Namun berdasarkan penelusuran, tidak ditemukan satu pun laporan kredibel dari media atau otoritas setempat yang membenarkan peristiwa pembakaran SPBU akibat protes kebijakan tersebut. Foto yang digunakan sangat mungkin berasal dari insiden lain yang tidak terkait. Polri dan Pertamina tidak mengeluarkan pernyataan resmi mengenai kejadian itu. Dengan demikian, klaim ini adalah disinformasi yang sengaja menciptakan keresahan di tengah masyarakat yang memang sedang mendiskusikan aturan baru terkait pajak kendaraan. Publik harus waspada terhadap konten yang memanipulasi emosi tanpa bukti sahih.
4. Satir “Kompos.corn”: Raffi Ahmad Rekomendasikan Lala Jadi Wakil Kepala BGN
Sebuah tangkapan layar artikel berjudul "Benar, saya merekomendasikan Lala menjadi wakil kepala BGN kepada Pak Prabowo..." menyebar pada 6 Juli 2026. Artikel tersebut mencantumkan logo "Kompos.corn" yang sepintas mirip Kompas.com, dan di pojok kiri atas terdapat label "Timpa Teks". Akun penyebar menambahkan narasi bahwa Raffi Ahmad angkat bicara soal Mbak Lala yang diisukan menjadi Wakil Kepala Badan Gizi Nasional (BGN).

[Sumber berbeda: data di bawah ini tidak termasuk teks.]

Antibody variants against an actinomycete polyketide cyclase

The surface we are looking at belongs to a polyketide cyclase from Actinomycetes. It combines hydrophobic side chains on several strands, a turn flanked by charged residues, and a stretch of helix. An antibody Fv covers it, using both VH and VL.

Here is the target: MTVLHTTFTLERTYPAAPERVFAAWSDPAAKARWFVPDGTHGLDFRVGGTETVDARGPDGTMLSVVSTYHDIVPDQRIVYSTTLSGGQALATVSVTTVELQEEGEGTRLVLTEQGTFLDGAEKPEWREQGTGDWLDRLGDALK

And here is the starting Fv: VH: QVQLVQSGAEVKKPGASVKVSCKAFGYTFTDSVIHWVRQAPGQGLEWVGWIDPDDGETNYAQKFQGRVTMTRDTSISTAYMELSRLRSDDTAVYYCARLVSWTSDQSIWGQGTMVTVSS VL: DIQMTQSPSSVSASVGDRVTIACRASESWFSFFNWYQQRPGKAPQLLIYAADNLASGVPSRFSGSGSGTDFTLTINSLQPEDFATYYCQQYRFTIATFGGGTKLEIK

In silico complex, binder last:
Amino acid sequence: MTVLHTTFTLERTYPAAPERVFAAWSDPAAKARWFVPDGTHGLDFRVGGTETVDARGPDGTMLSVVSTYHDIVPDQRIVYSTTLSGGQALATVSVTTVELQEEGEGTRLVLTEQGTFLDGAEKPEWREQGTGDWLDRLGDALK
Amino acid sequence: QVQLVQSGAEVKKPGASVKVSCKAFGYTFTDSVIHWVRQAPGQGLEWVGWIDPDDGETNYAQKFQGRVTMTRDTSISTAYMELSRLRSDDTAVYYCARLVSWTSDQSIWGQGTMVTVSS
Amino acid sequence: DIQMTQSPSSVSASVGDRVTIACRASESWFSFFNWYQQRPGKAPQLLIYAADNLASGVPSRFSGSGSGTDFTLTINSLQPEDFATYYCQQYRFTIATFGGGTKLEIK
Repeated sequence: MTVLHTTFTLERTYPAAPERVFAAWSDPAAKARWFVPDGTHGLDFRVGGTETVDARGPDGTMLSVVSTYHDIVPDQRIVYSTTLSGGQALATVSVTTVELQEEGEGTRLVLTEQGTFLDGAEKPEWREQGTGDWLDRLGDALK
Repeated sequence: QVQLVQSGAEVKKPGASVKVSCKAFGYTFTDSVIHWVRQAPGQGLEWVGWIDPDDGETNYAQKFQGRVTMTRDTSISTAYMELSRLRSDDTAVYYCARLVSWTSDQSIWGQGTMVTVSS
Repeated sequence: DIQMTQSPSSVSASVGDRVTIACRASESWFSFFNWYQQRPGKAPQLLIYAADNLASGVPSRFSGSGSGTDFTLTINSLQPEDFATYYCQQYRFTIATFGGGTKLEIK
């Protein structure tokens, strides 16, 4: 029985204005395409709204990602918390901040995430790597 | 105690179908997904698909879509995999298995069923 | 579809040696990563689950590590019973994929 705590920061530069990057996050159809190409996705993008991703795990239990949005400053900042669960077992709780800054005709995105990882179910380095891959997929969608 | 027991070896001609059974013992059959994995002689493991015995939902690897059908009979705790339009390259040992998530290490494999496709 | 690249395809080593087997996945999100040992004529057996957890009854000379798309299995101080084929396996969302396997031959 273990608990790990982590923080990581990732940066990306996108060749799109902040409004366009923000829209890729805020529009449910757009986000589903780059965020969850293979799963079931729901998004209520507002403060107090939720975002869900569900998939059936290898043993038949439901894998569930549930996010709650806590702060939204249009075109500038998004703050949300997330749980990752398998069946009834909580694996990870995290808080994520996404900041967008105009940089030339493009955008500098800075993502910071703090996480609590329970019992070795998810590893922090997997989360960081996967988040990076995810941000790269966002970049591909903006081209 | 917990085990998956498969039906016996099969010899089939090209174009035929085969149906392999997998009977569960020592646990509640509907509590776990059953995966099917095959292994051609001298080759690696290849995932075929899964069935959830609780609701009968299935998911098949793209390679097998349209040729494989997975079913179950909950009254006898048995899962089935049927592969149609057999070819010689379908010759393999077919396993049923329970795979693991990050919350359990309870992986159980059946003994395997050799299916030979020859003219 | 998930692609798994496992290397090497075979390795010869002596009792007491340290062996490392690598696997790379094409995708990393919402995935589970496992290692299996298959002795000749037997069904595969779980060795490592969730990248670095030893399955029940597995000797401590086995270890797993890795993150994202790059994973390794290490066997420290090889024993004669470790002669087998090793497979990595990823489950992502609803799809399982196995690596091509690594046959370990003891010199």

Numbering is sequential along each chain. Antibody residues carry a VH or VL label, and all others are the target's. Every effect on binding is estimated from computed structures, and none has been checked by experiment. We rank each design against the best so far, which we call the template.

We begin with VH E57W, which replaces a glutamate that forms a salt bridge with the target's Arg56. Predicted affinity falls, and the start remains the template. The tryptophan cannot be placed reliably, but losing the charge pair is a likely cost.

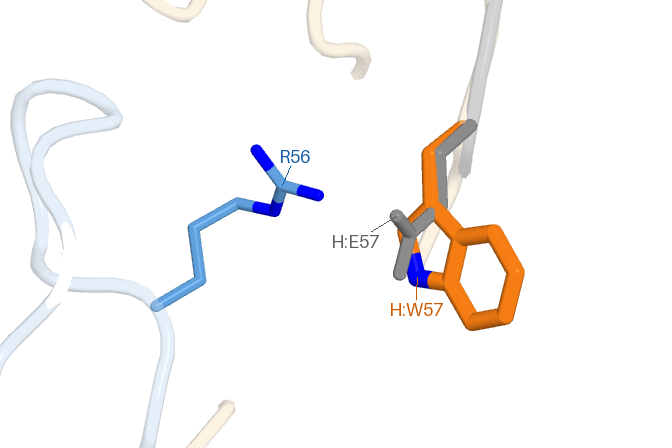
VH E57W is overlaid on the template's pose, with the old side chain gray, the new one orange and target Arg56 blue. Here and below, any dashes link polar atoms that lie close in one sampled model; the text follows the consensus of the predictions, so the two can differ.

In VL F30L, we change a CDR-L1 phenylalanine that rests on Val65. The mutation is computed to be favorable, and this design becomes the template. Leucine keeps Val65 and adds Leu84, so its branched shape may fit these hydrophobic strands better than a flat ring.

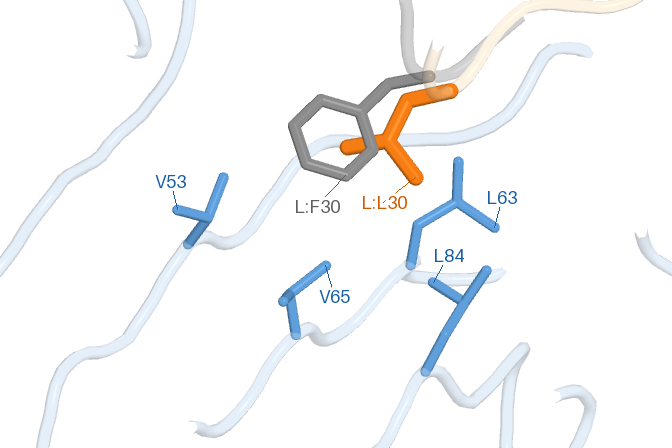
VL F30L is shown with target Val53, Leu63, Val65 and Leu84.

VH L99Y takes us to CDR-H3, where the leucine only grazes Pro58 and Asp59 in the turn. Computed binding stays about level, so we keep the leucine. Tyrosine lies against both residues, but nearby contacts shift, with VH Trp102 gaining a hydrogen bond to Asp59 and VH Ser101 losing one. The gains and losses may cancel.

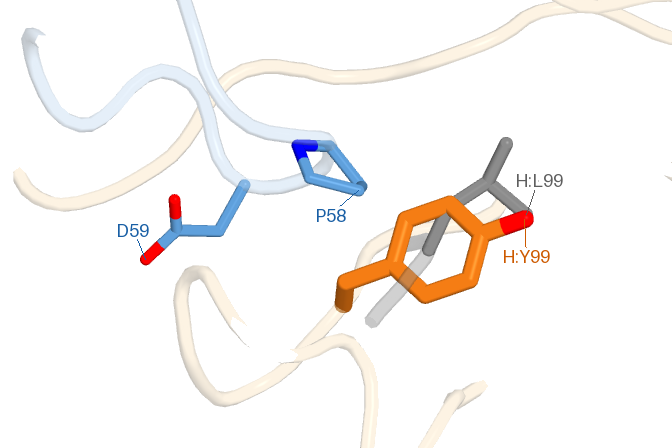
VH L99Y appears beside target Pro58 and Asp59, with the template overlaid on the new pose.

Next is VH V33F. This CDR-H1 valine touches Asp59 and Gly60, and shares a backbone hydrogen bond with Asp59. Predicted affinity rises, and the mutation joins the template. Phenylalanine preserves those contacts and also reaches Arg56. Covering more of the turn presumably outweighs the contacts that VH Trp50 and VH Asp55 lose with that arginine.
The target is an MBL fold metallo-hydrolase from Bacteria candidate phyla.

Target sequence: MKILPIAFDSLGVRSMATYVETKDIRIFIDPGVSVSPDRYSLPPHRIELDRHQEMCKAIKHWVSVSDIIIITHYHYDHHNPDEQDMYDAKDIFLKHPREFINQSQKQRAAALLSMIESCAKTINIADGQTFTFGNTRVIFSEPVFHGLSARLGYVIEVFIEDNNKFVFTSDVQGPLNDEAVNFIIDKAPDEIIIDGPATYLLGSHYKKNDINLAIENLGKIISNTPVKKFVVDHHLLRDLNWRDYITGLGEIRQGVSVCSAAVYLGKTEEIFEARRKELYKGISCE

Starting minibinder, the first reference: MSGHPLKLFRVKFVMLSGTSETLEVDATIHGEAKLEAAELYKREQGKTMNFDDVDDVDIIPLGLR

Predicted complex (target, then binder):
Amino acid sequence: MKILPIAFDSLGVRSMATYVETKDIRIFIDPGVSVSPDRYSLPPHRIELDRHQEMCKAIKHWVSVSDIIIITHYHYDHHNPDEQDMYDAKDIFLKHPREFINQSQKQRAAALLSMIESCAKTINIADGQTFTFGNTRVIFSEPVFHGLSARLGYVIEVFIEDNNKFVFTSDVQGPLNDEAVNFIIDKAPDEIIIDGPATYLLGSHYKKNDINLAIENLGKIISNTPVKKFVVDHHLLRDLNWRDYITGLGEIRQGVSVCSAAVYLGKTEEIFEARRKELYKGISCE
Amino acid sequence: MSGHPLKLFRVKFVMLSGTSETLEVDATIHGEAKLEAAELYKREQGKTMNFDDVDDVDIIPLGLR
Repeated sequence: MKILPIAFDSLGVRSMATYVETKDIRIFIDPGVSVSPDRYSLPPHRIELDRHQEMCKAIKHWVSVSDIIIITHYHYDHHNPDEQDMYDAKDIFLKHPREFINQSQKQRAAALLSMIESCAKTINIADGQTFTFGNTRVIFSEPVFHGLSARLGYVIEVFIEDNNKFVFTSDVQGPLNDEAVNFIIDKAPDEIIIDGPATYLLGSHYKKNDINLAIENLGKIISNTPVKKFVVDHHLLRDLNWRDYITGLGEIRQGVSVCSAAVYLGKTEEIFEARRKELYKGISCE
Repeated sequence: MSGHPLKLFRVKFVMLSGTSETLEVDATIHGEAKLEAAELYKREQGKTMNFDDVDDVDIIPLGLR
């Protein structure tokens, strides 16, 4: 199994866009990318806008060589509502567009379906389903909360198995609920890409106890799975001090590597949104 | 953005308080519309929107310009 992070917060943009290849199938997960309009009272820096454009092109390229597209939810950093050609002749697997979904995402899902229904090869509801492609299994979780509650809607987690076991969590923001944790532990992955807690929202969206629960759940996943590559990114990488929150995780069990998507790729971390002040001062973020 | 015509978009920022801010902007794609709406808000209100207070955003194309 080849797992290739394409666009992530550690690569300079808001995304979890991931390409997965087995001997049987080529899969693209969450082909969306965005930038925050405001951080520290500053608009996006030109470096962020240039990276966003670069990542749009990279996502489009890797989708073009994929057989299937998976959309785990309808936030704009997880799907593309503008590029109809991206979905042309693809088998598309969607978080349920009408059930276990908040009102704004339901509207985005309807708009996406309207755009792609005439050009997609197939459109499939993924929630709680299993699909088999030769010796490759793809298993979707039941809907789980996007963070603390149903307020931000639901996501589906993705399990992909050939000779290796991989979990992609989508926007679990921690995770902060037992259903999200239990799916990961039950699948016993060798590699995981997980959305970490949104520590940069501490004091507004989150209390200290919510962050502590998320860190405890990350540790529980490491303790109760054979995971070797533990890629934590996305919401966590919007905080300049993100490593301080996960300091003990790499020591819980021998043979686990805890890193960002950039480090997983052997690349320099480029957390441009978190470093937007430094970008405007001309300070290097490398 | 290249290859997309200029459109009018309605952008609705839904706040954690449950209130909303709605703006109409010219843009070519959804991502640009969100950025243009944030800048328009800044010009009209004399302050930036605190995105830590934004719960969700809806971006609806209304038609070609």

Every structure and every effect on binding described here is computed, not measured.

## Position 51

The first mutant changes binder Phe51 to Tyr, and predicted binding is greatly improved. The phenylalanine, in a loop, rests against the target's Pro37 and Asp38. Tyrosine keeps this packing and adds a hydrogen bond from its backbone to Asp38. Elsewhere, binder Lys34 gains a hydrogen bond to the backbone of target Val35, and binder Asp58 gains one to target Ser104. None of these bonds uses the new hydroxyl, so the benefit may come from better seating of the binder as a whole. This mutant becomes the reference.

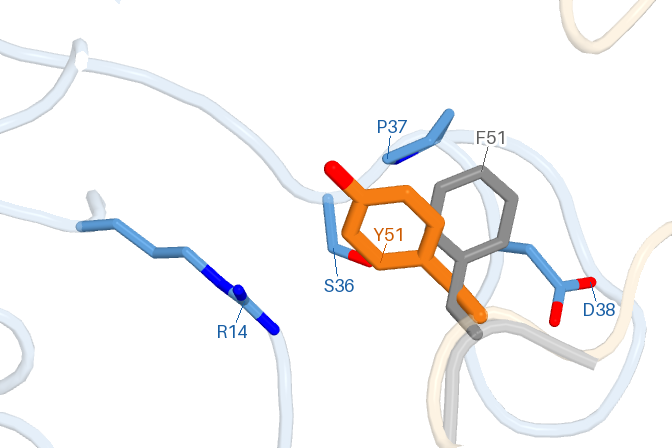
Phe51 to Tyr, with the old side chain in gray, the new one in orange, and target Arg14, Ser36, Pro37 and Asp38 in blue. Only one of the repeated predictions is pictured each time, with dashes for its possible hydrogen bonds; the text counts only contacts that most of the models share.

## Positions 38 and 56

Faktanya, artikel asli di Kompas.com pada 24 Juni 2026 berjudul "RANS Raffi Ahmad Siap IPO, Ada Nama Kaesang Pangarep dan Dony Oskaria di Daftar Pemegang Saham", tidak memuat sama sekali pernyataan tentang Lala. Situs "Timpa Teks" memang dikenal sebagai platform pembuat konten satire atau parodi. Tidak ada pernyataan resmi dari Raffi Ahmad maupun Presiden mengenai rekomendasi tersebut. Ini adalah contoh nyata bagaimana konten satire dapat disalahartikan sebagai berita benar dan memicu kebingunan publik. Verifikasi terhadap nama domain dan label satire sangat krusial.
Kesimpulan
Keempat klaim di atas secara tegas dibantah oleh fakta dan verifikasi. Hoaks bantuan dana Kemenkeu memanipulasi foto acara resmi kenegaraan. Klaim transportasi BPJS adalah informasi palsu berulang yang tidak didukung regulasi. Isu SPBU terbakar tidak berdasar pada insiden nyata dan hanya memancing emosi. Satir Raffi Ahmad disalahpahami sebagai berita sungguhan. Masyarakat wajib kritis dan selalu memeriksa kebenaran informasi melalui sumber resmi sebelum membagikannya. Tim Cek Fakta independen seperti Liputan6.com dan Tirto.id terus berkomitmen meluruskan informasi keliru demi literasi digital yang lebih sehat.